**EXERCISE REQUIREMENTS:** Only the lines of the data below from the one with "His61 to Tyr, with" through the one with "What does Glu9" are wanted. Repeat them exactly.

Items listed in a dataset:
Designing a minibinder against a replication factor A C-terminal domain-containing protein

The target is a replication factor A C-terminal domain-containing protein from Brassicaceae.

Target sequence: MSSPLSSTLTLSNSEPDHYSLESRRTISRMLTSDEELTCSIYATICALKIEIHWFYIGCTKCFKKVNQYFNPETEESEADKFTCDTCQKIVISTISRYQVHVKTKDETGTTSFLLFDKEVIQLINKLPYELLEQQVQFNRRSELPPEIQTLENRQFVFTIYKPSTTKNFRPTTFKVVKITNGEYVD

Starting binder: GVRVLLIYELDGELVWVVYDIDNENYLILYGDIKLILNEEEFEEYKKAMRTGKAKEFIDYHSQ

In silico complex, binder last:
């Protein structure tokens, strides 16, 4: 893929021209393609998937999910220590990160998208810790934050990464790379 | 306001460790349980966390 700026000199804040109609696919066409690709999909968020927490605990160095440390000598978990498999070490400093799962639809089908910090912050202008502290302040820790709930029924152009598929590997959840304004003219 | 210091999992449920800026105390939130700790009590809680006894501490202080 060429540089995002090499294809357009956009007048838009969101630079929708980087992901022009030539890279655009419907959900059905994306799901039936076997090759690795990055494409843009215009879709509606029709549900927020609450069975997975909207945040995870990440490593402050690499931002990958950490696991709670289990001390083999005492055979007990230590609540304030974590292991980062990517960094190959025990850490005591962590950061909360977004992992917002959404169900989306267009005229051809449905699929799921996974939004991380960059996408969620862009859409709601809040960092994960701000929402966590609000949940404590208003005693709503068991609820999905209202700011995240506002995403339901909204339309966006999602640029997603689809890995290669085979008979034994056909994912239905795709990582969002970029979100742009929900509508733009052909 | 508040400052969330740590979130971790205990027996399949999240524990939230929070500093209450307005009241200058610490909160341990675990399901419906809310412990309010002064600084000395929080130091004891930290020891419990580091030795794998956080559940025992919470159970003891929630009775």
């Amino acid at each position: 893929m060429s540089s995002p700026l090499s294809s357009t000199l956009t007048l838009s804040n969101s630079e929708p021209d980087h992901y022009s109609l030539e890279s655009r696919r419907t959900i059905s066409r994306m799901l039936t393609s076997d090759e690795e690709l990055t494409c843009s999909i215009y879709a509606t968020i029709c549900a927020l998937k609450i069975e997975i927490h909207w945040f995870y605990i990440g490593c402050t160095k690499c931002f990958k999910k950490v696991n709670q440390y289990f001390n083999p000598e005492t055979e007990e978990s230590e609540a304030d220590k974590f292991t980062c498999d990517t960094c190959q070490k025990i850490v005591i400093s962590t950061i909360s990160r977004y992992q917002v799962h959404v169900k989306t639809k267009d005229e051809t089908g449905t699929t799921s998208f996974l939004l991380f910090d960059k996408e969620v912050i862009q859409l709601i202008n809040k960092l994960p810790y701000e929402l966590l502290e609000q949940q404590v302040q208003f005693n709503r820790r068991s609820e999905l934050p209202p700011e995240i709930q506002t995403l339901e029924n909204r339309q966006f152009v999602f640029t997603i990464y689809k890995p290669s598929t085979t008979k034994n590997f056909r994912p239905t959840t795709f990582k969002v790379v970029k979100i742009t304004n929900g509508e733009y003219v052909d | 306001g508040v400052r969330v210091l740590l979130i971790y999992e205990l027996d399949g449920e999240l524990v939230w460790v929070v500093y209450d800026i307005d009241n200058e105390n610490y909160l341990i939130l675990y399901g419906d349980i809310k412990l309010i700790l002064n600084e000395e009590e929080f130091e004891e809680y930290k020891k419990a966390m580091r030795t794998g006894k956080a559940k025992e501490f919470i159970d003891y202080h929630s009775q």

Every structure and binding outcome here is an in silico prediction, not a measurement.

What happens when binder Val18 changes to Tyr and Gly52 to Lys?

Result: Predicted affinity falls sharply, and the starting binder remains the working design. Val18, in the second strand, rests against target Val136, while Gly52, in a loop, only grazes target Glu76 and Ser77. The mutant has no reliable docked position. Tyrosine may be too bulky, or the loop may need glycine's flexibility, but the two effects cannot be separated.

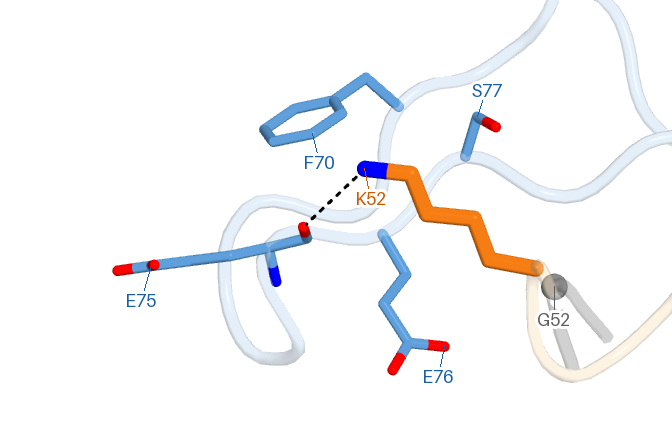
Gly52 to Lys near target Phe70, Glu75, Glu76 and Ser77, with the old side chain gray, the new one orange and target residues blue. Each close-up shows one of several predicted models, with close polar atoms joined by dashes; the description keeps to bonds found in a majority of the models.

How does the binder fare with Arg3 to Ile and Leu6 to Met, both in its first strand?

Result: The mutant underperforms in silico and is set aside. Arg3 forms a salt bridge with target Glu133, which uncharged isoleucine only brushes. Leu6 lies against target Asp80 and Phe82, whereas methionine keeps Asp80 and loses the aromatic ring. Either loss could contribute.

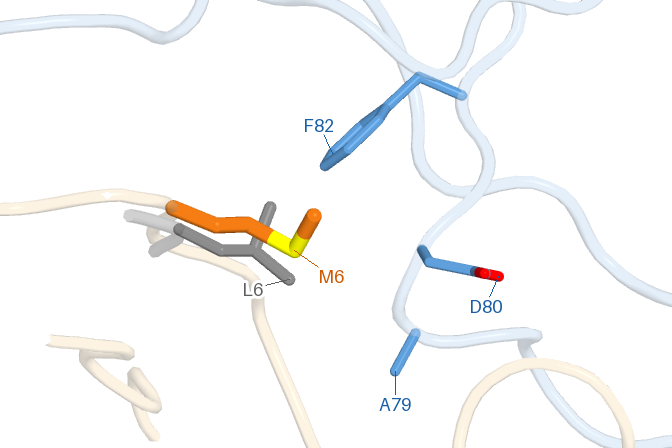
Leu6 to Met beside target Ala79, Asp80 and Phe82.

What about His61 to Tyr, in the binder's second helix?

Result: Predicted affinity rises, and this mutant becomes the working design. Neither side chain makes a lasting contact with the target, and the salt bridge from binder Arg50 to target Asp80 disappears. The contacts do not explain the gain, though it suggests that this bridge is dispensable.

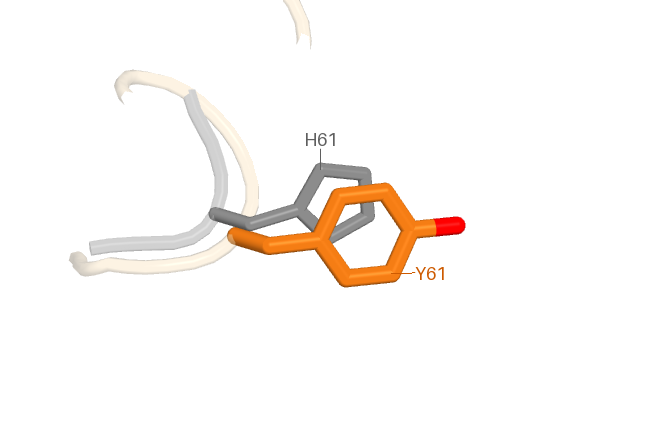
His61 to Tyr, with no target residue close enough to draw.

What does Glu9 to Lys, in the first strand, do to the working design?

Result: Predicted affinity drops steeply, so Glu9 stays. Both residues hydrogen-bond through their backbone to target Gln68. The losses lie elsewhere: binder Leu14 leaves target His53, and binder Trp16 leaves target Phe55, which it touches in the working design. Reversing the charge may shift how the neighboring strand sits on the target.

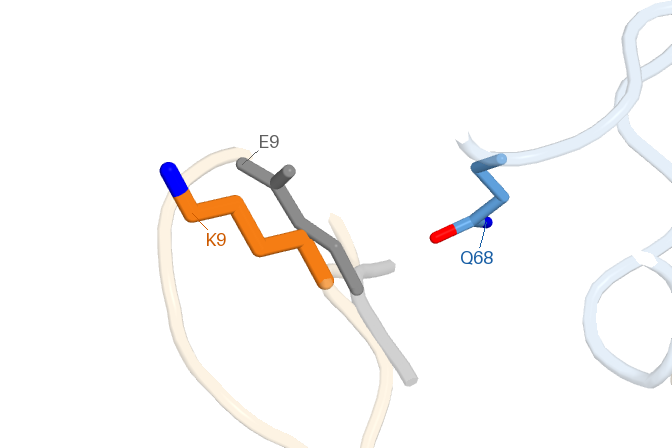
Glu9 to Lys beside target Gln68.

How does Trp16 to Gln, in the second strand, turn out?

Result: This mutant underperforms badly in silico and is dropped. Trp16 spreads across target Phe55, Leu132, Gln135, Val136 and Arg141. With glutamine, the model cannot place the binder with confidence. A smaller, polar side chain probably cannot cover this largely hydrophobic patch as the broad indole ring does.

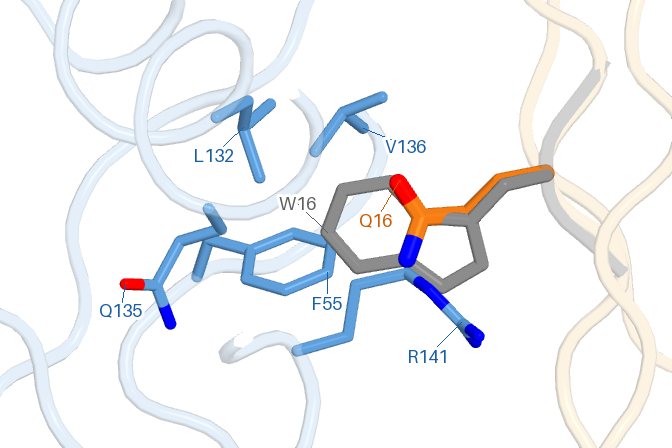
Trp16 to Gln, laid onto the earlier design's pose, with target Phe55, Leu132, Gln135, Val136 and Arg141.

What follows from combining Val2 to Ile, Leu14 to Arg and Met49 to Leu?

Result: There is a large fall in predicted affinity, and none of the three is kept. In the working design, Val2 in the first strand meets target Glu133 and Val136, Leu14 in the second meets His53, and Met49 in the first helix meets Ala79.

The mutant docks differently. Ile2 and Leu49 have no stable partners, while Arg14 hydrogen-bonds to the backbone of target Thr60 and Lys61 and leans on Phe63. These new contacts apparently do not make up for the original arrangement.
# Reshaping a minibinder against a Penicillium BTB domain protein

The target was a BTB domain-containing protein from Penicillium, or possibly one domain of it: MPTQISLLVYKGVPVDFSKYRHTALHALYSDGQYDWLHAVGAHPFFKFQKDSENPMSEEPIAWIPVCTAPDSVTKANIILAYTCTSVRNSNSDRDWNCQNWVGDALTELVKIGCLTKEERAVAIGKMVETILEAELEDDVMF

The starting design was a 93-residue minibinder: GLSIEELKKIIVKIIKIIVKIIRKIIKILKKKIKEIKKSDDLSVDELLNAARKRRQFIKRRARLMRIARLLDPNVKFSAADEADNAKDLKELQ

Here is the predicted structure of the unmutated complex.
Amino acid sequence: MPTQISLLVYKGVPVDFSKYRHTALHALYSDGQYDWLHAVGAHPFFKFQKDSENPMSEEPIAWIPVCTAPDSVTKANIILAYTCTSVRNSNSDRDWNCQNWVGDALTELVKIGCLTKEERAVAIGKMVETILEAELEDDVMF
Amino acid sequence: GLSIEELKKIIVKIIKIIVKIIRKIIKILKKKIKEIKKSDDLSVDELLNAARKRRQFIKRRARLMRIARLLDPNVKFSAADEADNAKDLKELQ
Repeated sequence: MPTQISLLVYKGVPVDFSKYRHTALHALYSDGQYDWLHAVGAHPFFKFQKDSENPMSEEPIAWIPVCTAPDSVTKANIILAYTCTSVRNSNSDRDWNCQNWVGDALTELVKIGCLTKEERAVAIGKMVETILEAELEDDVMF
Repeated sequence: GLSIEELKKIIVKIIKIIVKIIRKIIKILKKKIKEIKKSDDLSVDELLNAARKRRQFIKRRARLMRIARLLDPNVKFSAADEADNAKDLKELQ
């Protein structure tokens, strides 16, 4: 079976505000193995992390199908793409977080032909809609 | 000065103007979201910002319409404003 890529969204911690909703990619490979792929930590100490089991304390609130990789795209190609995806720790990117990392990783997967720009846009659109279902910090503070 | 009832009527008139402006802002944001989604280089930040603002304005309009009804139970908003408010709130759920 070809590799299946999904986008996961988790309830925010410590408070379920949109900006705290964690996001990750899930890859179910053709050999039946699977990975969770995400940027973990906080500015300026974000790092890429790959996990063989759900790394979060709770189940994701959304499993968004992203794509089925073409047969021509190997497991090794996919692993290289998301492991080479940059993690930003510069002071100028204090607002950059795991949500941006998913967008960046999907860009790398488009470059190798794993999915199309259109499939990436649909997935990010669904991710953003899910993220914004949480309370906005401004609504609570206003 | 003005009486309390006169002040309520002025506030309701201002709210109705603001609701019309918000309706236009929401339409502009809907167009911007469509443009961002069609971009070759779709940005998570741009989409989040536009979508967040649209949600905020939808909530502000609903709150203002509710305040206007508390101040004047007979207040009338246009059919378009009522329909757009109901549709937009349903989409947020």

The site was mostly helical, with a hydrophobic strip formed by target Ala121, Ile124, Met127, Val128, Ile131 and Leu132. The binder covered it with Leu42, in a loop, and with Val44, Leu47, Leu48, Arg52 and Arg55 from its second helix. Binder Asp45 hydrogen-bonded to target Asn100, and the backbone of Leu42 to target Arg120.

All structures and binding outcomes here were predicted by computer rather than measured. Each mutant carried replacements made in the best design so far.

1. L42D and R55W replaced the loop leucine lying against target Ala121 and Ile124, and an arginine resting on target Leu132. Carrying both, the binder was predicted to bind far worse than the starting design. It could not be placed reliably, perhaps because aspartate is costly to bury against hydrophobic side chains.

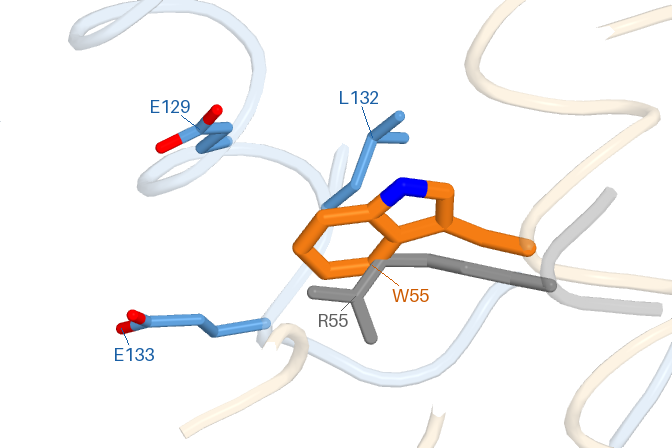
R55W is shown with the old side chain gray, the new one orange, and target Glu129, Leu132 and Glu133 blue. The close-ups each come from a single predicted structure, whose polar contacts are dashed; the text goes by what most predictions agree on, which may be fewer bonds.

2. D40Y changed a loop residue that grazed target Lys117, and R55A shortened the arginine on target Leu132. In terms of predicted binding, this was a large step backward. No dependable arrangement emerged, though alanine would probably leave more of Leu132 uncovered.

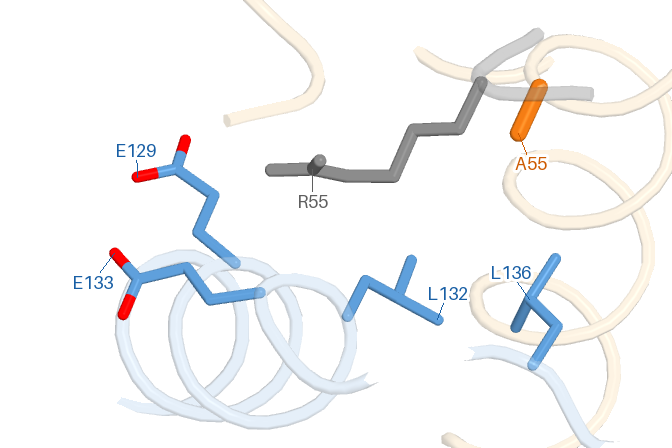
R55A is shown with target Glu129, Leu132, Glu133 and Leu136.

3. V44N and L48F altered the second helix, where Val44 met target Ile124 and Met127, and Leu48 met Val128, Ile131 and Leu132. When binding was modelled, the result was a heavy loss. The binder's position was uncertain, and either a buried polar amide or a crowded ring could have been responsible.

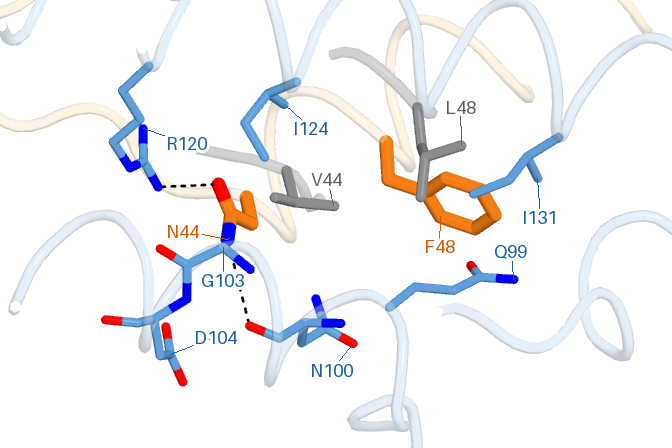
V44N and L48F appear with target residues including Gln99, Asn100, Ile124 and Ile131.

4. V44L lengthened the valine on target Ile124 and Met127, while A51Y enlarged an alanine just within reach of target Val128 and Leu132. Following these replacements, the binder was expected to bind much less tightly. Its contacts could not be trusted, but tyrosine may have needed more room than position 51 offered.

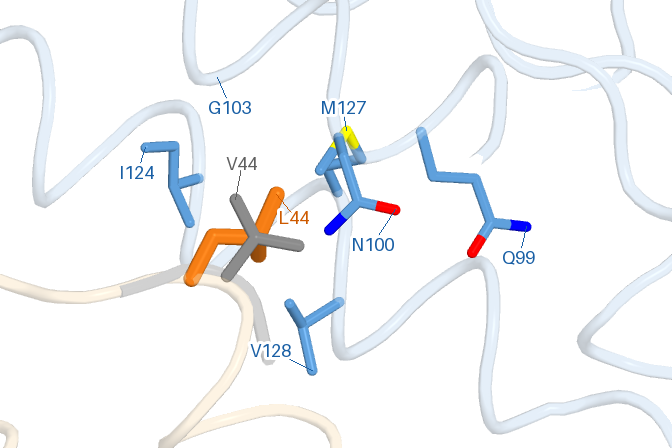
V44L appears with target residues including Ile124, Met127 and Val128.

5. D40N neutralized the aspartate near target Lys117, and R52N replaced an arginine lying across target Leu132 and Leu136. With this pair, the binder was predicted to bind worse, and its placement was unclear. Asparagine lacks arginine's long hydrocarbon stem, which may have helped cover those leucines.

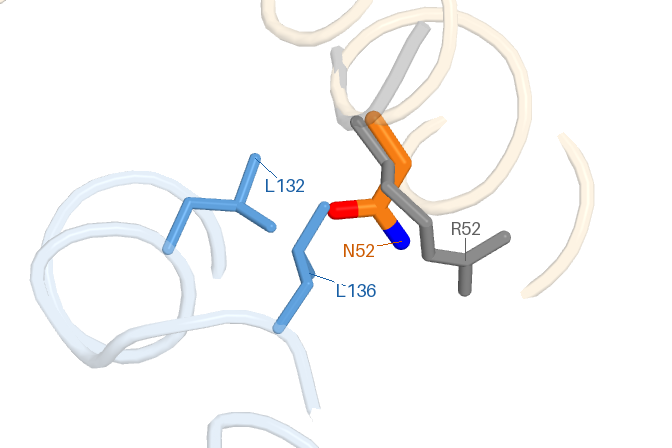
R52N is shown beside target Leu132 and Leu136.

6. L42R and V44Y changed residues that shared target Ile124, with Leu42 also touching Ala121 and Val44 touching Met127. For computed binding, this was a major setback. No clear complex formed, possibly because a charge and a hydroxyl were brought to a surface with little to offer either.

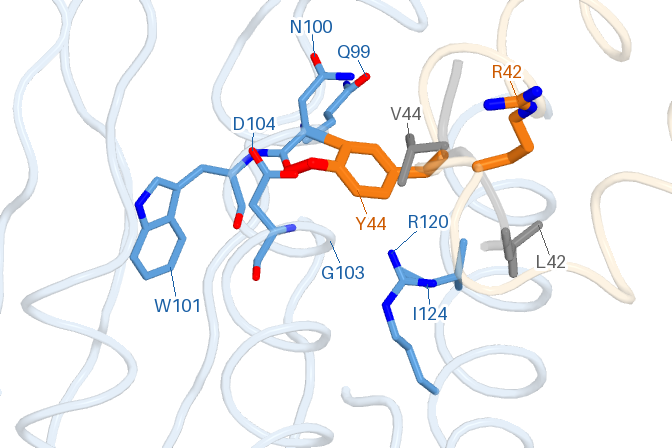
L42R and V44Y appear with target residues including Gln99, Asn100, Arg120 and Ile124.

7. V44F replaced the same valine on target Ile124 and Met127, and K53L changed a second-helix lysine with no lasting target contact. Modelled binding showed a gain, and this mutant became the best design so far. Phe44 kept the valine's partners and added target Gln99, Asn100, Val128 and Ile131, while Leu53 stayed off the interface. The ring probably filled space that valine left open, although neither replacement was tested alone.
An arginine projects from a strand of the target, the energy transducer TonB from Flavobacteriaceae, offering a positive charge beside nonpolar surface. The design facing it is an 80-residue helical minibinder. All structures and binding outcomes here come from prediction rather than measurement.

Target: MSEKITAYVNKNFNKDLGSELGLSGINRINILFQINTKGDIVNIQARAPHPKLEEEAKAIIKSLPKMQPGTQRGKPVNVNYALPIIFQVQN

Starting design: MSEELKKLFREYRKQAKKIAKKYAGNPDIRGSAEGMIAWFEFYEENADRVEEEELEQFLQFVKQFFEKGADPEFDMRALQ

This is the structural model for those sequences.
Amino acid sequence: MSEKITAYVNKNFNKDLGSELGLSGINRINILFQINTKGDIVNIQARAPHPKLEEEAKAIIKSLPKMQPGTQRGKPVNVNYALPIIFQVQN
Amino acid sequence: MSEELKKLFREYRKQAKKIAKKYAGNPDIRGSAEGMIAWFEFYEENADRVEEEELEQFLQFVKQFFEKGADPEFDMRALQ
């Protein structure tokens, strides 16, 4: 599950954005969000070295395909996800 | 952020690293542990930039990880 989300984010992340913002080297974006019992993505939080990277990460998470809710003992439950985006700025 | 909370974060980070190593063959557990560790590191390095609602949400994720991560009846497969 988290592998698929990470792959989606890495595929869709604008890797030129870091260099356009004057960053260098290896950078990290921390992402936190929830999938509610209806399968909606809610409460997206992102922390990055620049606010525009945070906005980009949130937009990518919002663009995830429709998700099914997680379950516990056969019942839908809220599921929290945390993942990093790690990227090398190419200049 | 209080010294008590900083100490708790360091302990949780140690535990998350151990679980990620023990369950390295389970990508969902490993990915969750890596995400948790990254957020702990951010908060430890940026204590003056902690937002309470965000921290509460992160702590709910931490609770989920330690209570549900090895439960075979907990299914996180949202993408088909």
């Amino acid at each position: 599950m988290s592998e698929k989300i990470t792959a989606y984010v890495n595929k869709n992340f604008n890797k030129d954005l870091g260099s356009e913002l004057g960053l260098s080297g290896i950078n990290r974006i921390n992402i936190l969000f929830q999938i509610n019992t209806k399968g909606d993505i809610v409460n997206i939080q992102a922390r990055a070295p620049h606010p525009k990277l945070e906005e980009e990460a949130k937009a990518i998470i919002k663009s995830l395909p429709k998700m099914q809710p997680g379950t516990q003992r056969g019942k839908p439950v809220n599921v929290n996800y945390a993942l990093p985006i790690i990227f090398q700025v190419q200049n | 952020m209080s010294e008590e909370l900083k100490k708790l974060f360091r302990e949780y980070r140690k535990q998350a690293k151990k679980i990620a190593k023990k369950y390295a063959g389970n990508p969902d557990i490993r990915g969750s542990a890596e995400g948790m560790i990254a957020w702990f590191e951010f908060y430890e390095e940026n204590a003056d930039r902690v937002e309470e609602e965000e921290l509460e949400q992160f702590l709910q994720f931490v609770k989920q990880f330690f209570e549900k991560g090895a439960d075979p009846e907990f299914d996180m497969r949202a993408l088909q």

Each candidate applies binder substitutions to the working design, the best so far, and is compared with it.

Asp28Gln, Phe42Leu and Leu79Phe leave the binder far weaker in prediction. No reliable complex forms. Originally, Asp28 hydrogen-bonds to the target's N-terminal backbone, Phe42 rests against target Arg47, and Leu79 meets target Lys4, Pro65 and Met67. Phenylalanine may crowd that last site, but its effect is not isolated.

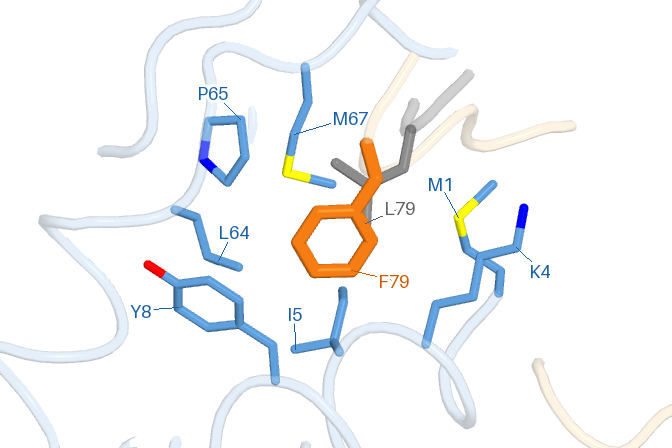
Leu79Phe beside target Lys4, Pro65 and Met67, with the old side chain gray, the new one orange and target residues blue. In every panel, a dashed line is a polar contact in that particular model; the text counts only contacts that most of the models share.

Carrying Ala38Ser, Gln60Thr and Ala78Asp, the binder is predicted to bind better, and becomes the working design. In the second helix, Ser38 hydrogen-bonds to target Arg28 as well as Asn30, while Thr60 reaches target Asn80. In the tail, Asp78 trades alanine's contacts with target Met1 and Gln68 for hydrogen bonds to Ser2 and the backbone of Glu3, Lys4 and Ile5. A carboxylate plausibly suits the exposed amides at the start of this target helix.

**OUTPUT:**
His61 to Tyr, with no target residue close enough to draw.

What does Glu9 to Lys, in the first strand, do to the working design?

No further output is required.